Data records
* * * * * * * * *

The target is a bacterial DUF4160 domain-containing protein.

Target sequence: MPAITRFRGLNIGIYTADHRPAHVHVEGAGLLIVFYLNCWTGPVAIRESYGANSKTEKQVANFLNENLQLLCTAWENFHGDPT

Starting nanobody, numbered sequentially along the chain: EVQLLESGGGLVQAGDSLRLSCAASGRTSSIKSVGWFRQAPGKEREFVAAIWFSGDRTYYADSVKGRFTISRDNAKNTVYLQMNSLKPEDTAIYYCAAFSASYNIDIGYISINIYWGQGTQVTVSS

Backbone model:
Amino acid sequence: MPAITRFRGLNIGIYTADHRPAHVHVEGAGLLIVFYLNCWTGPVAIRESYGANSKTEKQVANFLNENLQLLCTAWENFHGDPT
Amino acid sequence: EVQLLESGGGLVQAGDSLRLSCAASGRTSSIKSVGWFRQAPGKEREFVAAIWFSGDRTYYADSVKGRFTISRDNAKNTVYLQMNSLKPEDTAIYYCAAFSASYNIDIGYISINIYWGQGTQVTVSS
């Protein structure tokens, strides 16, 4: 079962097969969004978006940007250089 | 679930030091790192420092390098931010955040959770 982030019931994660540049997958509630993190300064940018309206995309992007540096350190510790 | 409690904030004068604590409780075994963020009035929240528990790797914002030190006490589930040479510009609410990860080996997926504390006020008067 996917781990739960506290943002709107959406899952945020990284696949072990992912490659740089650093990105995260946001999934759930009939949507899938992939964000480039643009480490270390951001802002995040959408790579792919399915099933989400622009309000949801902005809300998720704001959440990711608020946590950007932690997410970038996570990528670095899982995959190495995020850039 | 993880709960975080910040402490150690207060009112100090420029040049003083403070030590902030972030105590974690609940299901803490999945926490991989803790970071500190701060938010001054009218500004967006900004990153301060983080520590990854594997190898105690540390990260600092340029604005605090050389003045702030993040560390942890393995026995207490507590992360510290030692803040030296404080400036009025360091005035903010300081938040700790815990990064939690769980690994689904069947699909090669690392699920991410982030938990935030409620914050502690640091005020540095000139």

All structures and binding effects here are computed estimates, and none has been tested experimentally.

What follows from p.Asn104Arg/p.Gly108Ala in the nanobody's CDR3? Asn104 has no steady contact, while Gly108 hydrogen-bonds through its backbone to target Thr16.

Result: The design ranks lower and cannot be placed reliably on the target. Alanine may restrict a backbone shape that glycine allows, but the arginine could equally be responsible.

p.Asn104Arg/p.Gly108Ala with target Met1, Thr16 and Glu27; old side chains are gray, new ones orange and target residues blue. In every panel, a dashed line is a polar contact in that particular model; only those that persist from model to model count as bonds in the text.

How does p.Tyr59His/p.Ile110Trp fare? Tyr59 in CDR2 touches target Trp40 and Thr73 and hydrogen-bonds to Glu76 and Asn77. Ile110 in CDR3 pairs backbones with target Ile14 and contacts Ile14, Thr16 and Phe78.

* * * * * * * * *

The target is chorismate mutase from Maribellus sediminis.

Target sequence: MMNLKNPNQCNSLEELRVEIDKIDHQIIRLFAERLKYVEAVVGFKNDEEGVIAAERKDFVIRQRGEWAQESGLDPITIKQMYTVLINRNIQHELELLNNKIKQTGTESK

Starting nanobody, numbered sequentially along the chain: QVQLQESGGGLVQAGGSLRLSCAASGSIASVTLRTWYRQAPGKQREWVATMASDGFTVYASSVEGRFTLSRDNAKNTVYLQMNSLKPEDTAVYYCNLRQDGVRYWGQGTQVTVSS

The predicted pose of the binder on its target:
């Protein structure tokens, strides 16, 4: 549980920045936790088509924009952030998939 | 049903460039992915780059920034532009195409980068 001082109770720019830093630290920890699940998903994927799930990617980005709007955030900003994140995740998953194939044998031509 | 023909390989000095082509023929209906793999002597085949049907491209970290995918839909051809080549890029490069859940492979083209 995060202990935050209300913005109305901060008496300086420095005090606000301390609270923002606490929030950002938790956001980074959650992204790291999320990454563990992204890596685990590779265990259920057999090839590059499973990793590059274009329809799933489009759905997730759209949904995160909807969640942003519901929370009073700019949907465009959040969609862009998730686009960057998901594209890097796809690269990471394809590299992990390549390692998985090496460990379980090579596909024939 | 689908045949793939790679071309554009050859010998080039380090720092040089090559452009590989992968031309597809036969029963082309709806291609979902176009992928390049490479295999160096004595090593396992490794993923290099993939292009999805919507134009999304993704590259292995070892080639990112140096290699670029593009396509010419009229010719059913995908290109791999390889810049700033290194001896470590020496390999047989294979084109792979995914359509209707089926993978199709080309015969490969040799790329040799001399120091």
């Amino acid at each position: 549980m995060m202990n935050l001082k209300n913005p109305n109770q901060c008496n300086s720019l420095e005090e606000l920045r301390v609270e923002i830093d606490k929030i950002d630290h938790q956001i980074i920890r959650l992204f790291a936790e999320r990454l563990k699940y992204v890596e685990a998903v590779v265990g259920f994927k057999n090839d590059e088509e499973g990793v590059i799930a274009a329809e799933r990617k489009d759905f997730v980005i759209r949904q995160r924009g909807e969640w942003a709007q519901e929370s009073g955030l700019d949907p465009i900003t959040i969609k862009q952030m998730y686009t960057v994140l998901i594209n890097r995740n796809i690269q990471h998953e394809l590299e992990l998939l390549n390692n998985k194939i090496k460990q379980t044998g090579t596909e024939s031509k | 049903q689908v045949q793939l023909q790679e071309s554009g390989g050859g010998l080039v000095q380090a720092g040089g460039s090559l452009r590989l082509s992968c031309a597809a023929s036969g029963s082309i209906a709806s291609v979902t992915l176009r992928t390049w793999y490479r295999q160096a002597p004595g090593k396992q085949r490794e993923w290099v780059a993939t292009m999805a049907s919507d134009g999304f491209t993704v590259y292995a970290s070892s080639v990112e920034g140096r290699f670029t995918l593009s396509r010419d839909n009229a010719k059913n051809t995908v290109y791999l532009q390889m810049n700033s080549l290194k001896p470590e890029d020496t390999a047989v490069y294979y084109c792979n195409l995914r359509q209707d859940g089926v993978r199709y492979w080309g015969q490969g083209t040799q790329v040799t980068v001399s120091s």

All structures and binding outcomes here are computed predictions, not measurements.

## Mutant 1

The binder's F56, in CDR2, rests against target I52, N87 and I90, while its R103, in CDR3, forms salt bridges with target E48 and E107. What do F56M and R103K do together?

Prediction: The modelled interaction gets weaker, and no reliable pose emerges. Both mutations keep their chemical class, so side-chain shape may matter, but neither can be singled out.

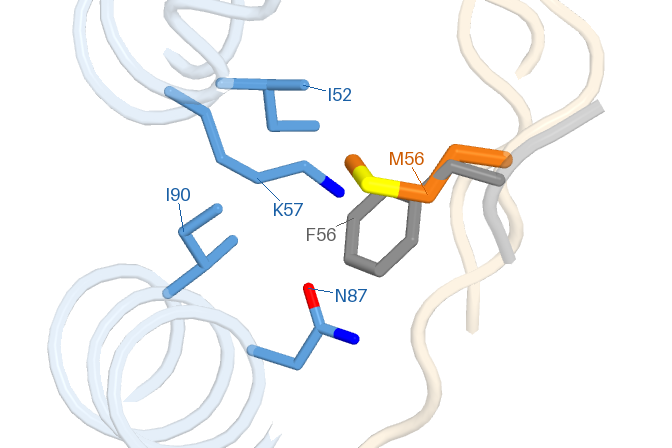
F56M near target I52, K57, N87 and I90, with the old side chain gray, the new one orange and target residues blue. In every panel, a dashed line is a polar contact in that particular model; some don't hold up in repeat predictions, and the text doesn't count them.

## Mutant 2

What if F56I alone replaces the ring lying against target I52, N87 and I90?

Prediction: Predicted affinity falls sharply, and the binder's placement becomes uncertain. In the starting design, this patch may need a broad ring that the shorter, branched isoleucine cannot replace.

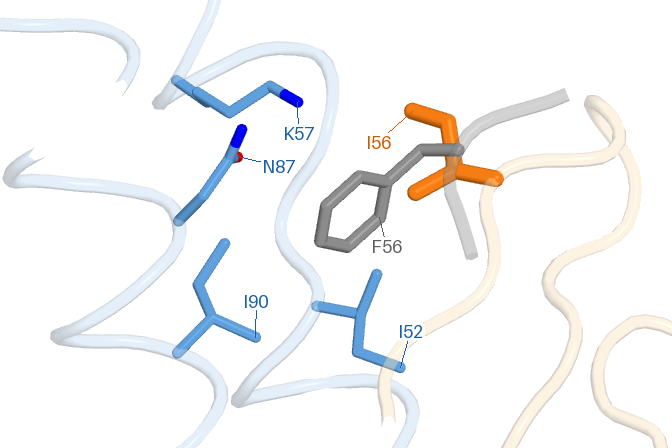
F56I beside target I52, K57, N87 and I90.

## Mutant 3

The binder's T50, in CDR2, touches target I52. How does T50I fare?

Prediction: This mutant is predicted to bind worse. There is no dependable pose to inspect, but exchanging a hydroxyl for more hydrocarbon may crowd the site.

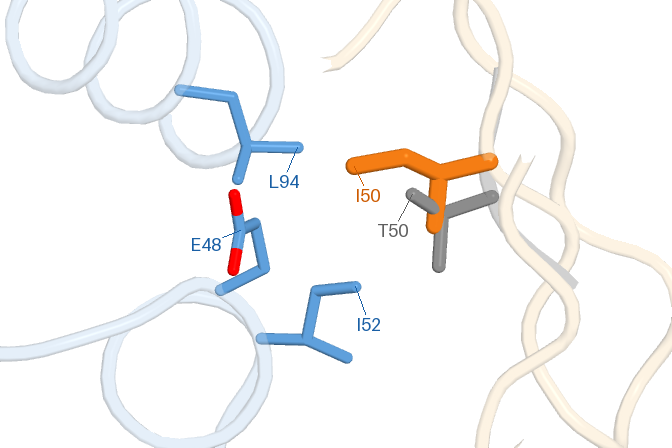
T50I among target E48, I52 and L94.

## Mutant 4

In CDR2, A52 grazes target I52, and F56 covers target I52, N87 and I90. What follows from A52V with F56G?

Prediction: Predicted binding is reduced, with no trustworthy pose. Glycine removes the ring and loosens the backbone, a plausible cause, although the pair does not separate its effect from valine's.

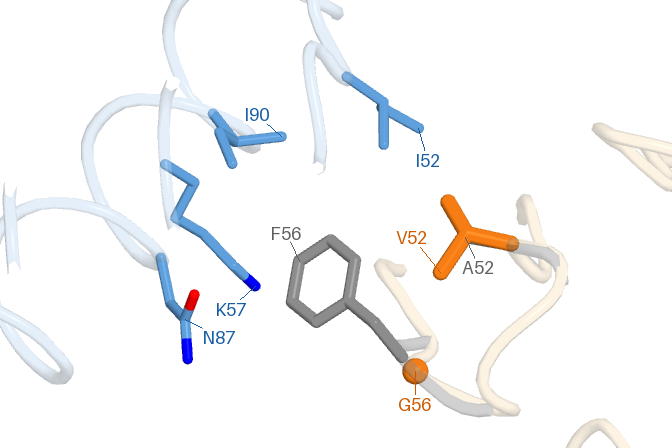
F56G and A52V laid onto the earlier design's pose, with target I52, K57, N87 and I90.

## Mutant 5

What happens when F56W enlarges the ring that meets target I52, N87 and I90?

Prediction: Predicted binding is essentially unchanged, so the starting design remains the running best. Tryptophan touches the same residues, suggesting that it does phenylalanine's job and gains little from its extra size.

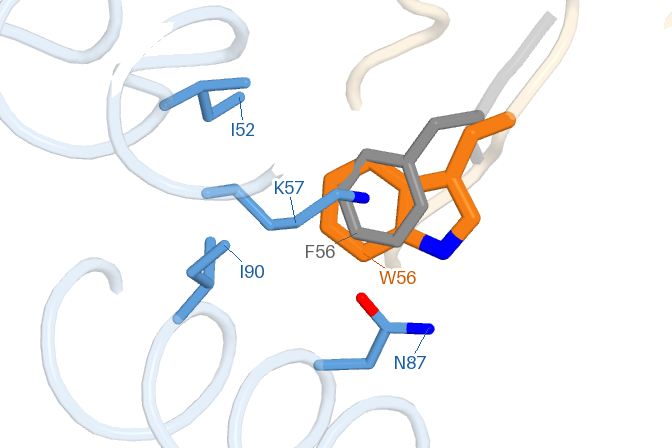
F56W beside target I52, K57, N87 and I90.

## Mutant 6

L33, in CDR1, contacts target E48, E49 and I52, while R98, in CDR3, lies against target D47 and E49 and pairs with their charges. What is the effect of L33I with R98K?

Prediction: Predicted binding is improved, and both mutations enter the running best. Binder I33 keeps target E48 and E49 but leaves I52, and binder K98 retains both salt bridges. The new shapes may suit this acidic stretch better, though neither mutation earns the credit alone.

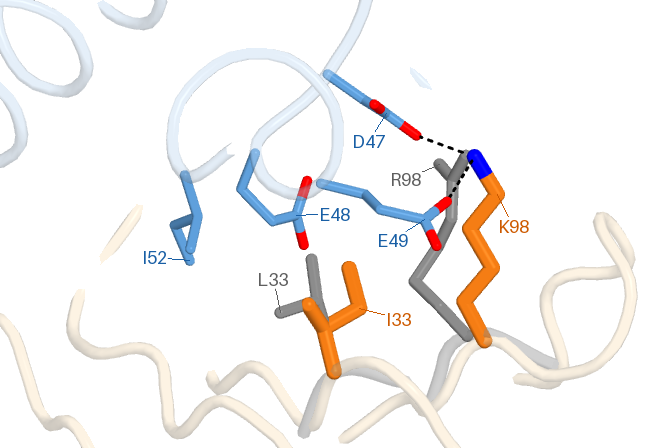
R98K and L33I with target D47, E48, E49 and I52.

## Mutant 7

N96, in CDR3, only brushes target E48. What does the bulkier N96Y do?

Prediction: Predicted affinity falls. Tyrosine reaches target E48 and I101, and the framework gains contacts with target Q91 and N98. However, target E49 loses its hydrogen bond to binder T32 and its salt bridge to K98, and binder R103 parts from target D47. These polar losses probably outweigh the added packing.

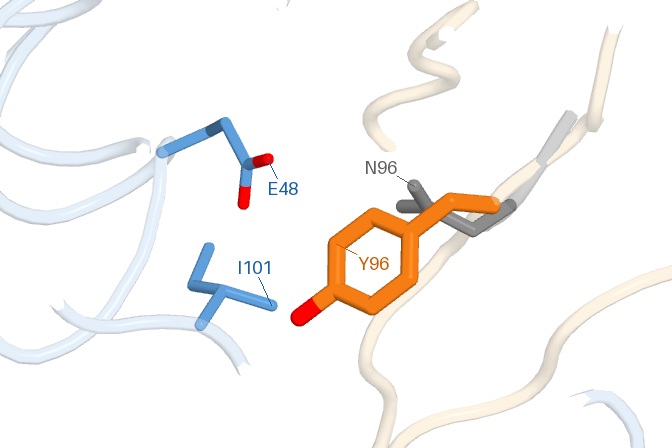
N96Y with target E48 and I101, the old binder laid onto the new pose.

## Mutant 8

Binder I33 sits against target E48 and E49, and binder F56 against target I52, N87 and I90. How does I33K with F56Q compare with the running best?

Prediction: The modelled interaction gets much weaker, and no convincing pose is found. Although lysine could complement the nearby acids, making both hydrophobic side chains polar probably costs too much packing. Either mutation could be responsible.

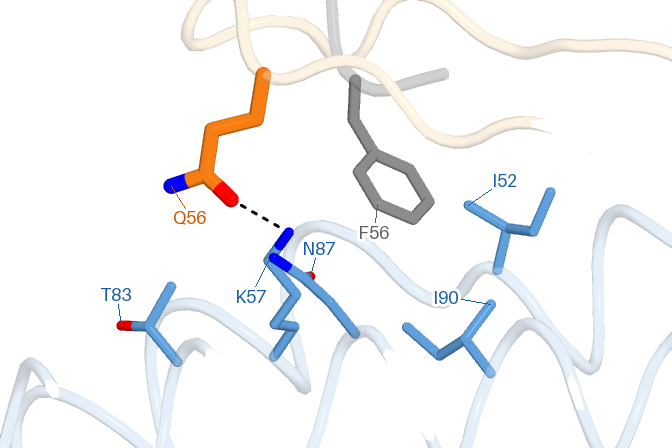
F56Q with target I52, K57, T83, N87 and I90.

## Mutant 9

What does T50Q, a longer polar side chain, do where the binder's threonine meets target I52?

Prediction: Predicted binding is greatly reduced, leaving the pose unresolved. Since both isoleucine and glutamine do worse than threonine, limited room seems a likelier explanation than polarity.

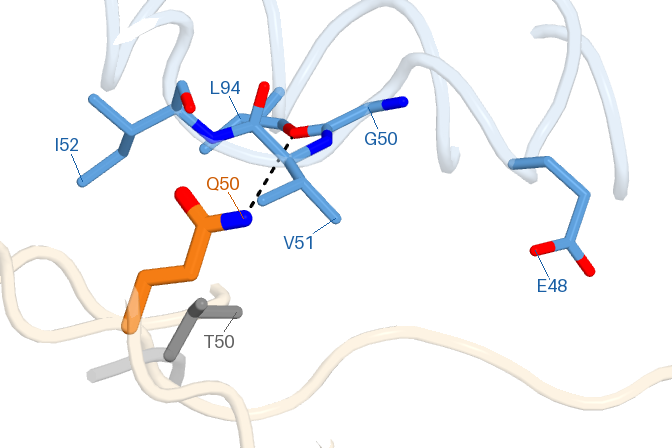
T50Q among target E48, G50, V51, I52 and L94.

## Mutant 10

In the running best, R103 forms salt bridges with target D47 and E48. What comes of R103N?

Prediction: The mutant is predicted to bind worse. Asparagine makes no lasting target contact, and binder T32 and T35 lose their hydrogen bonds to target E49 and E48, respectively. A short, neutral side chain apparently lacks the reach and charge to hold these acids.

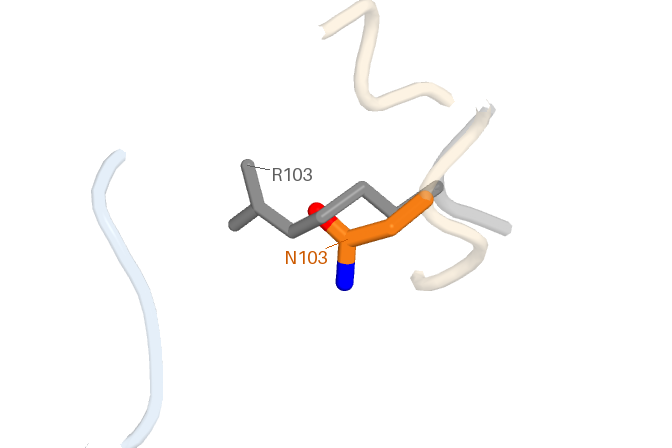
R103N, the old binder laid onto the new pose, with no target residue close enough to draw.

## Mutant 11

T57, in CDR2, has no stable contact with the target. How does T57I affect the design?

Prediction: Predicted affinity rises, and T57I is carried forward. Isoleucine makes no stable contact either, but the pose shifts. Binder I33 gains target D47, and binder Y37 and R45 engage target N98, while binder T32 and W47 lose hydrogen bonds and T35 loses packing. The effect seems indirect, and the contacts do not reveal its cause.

* * * * * * * * *

The stretch of entries above that starts with the line containing "## Mutant 9" and goes on through the line containing "Prediction: Predicted binding is greatly" is to be transcribed exactly, and no other line is to be transcribed.

Answer section:
## Mutant 9

What does T50Q, a longer polar side chain, do where the binder's threonine meets target I52?

Prediction: Predicted binding is greatly reduced, leaving the pose unresolved. Since both isoleucine and glutamine do worse than threonine, limited room seems a likelier explanation than polarity.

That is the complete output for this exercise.